** WORK INSTRUCTION **
Every line below that has the string "biosynthesis" needs to be copied.

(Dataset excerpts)
#####

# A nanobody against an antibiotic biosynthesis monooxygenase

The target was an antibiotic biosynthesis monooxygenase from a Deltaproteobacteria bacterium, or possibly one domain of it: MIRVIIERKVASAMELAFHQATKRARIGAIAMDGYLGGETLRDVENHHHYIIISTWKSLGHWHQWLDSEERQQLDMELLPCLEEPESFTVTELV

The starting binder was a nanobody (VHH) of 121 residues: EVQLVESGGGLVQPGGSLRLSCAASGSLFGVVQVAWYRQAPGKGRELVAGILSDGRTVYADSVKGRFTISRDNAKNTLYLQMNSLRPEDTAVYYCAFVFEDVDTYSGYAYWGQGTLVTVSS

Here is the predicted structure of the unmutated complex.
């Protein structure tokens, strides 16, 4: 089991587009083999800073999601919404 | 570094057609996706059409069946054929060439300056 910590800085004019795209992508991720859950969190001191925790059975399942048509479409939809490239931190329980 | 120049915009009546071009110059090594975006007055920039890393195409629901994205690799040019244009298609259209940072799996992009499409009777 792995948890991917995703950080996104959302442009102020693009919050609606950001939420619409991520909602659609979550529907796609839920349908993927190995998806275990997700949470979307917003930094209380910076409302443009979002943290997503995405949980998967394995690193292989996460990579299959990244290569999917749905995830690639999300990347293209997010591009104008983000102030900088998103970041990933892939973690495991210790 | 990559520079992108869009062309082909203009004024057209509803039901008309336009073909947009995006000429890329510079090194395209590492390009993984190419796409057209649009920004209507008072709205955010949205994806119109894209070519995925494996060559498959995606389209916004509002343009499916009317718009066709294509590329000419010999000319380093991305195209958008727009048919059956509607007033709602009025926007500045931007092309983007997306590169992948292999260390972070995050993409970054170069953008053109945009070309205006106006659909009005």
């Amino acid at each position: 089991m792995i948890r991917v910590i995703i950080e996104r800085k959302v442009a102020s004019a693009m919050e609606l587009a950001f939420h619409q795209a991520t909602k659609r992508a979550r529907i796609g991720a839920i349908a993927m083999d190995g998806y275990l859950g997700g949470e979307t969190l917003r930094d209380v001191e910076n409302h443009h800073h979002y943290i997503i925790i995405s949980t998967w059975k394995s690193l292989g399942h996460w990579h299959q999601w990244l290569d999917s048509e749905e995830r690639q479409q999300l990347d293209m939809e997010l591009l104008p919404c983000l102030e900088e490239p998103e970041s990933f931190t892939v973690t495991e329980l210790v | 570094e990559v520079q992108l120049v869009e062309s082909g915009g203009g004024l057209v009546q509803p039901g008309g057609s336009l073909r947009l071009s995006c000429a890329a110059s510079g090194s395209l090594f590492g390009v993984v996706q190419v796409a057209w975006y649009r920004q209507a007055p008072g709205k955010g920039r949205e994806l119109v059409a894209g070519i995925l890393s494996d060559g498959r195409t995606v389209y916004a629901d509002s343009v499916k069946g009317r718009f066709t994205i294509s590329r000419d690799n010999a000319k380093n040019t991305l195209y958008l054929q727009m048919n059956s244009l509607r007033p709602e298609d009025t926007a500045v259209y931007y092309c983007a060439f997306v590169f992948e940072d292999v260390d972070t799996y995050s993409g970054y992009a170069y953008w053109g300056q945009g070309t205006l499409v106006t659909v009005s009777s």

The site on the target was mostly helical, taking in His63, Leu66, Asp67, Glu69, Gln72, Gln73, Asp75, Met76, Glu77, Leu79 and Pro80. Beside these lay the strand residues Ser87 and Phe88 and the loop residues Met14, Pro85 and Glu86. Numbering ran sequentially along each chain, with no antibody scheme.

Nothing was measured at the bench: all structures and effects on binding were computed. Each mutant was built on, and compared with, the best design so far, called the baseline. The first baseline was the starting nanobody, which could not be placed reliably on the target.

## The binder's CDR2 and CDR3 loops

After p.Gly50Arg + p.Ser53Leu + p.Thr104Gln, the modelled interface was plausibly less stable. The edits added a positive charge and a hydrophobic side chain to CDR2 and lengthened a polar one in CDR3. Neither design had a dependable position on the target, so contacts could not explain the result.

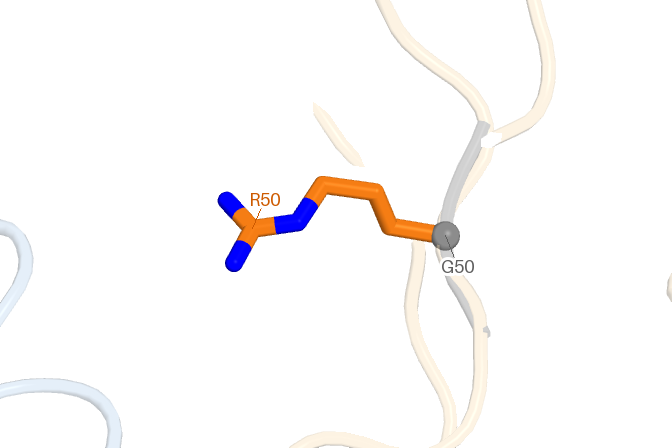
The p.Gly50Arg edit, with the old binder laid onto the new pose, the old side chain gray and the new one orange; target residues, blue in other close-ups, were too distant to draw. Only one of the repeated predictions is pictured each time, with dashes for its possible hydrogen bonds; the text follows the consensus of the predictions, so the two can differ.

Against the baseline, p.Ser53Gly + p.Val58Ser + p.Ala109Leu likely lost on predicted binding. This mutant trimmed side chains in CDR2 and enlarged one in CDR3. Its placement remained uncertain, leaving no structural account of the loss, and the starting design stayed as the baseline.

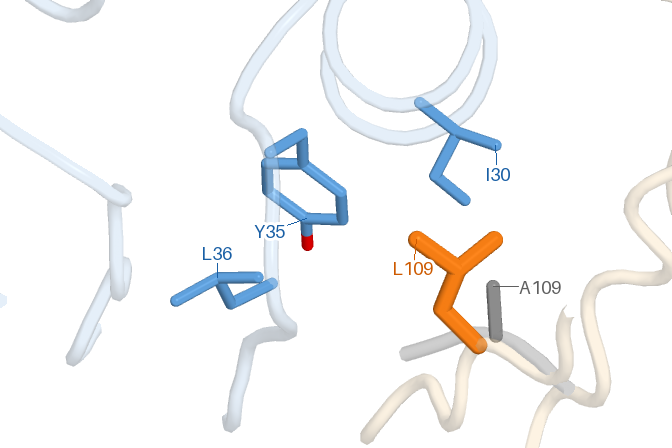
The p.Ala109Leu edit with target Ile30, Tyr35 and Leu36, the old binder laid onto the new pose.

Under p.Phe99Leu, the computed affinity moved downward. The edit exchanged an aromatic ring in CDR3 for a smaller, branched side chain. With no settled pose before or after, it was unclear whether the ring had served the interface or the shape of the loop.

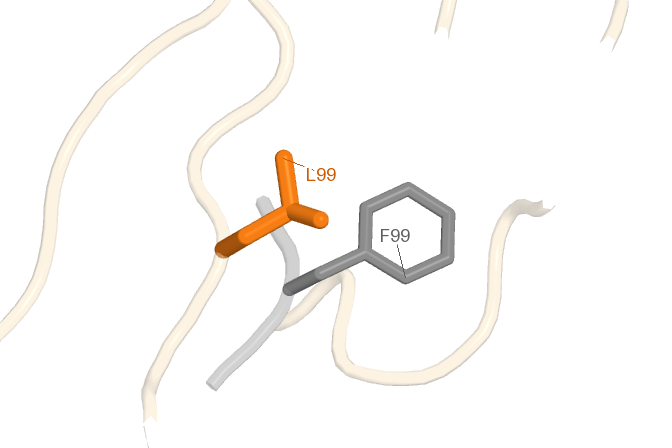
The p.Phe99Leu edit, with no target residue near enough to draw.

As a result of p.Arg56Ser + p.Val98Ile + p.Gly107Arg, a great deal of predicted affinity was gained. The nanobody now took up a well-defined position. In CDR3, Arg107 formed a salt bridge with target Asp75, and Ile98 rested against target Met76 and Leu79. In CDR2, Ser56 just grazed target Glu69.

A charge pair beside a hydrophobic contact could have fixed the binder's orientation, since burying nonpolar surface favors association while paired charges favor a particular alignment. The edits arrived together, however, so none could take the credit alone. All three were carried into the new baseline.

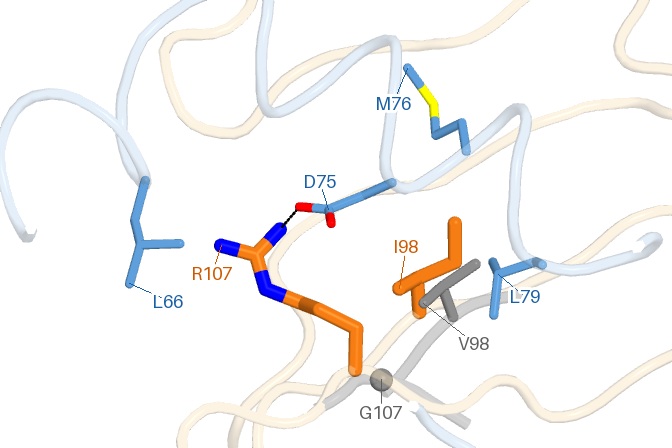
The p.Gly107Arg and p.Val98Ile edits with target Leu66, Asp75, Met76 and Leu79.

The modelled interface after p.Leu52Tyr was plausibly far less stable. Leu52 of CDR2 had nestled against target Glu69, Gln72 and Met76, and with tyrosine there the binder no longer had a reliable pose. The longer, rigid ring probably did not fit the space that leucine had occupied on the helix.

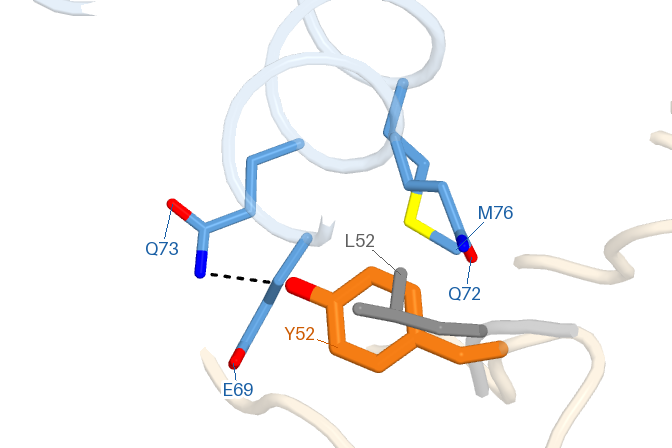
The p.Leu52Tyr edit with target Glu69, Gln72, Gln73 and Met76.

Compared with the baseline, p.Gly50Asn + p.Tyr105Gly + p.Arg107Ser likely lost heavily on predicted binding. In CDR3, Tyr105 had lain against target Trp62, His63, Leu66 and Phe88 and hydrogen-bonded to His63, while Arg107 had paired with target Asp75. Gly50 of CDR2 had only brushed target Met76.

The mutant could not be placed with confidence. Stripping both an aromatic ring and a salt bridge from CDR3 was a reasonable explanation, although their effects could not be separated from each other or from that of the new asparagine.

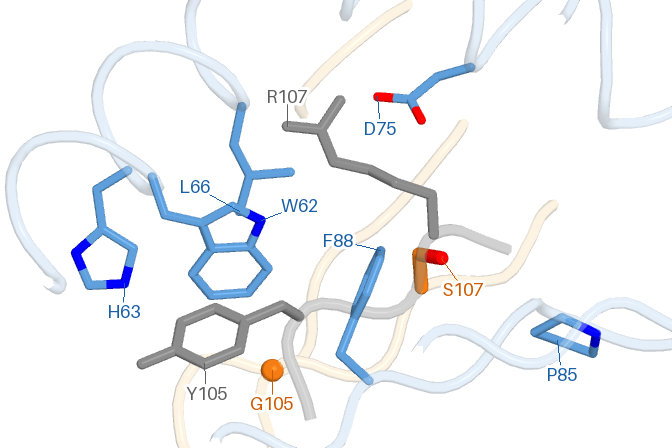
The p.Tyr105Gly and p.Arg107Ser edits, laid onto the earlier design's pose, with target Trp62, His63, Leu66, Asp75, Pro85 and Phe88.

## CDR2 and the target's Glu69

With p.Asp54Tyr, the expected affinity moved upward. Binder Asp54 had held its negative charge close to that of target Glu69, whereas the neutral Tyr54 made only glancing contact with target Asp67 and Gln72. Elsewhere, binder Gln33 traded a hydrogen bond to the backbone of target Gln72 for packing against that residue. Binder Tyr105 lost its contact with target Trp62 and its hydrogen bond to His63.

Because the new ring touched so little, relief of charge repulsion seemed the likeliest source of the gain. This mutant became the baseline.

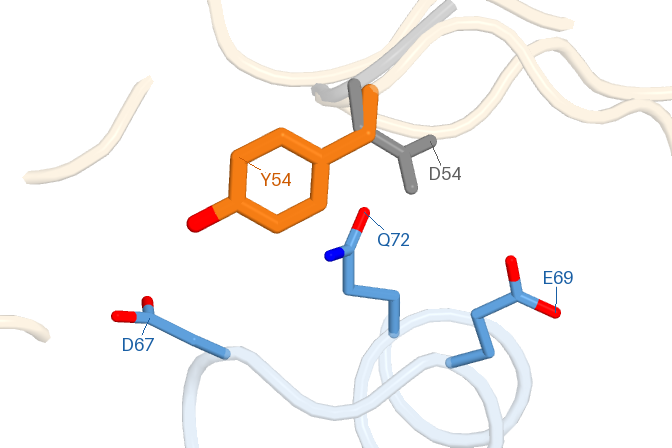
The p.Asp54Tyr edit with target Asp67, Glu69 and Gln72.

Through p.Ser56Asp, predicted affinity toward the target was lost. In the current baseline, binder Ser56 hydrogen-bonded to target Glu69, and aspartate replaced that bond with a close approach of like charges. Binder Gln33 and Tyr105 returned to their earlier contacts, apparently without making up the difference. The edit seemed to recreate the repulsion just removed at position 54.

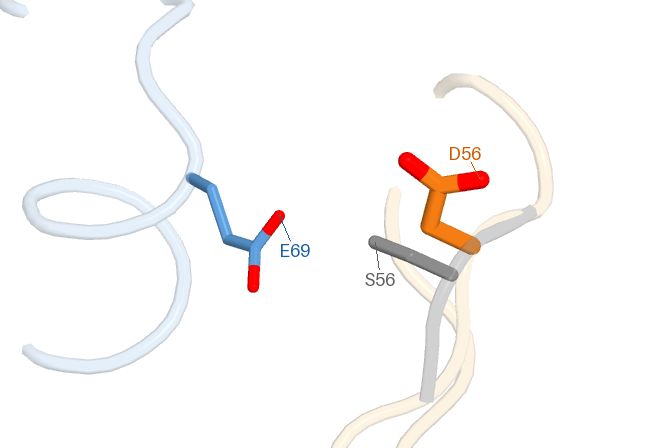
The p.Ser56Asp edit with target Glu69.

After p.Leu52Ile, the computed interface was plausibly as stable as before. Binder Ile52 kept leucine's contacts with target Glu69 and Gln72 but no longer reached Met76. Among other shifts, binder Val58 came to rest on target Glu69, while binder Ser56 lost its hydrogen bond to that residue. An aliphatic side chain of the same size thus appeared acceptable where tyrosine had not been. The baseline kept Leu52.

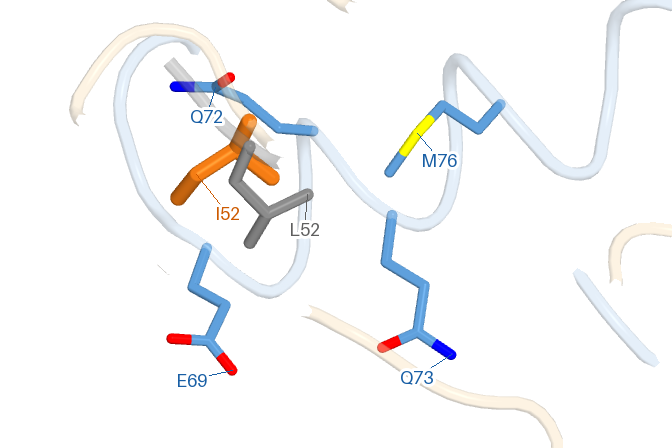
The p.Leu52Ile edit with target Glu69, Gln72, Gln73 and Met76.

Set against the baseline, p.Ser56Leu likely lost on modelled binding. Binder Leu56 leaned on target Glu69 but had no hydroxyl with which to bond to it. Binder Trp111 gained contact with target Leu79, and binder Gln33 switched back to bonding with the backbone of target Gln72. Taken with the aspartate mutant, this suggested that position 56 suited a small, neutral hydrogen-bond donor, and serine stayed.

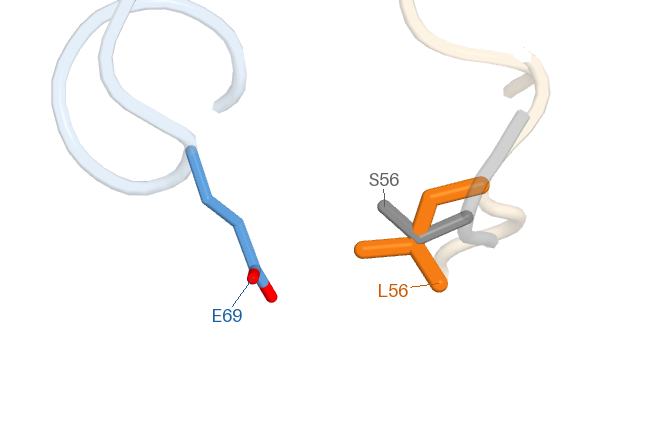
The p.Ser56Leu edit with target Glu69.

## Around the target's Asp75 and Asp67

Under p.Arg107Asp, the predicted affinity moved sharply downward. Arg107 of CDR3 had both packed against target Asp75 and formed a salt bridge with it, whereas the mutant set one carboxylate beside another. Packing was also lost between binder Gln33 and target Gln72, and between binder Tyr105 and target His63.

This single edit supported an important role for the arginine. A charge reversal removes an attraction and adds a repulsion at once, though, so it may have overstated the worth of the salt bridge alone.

#####

** SOLUTION TO THIS PROBLEM **
# A nanobody against an antibiotic biosynthesis monooxygenase
The target was an antibiotic biosynthesis monooxygenase from a Deltaproteobacteria bacterium, or possibly one domain of it: MIRVIIERKVASAMELAFHQATKRARIGAIAMDGYLGGETLRDVENHHHYIIISTWKSLGHWHQWLDSEERQQLDMELLPCLEEPESFTVTELV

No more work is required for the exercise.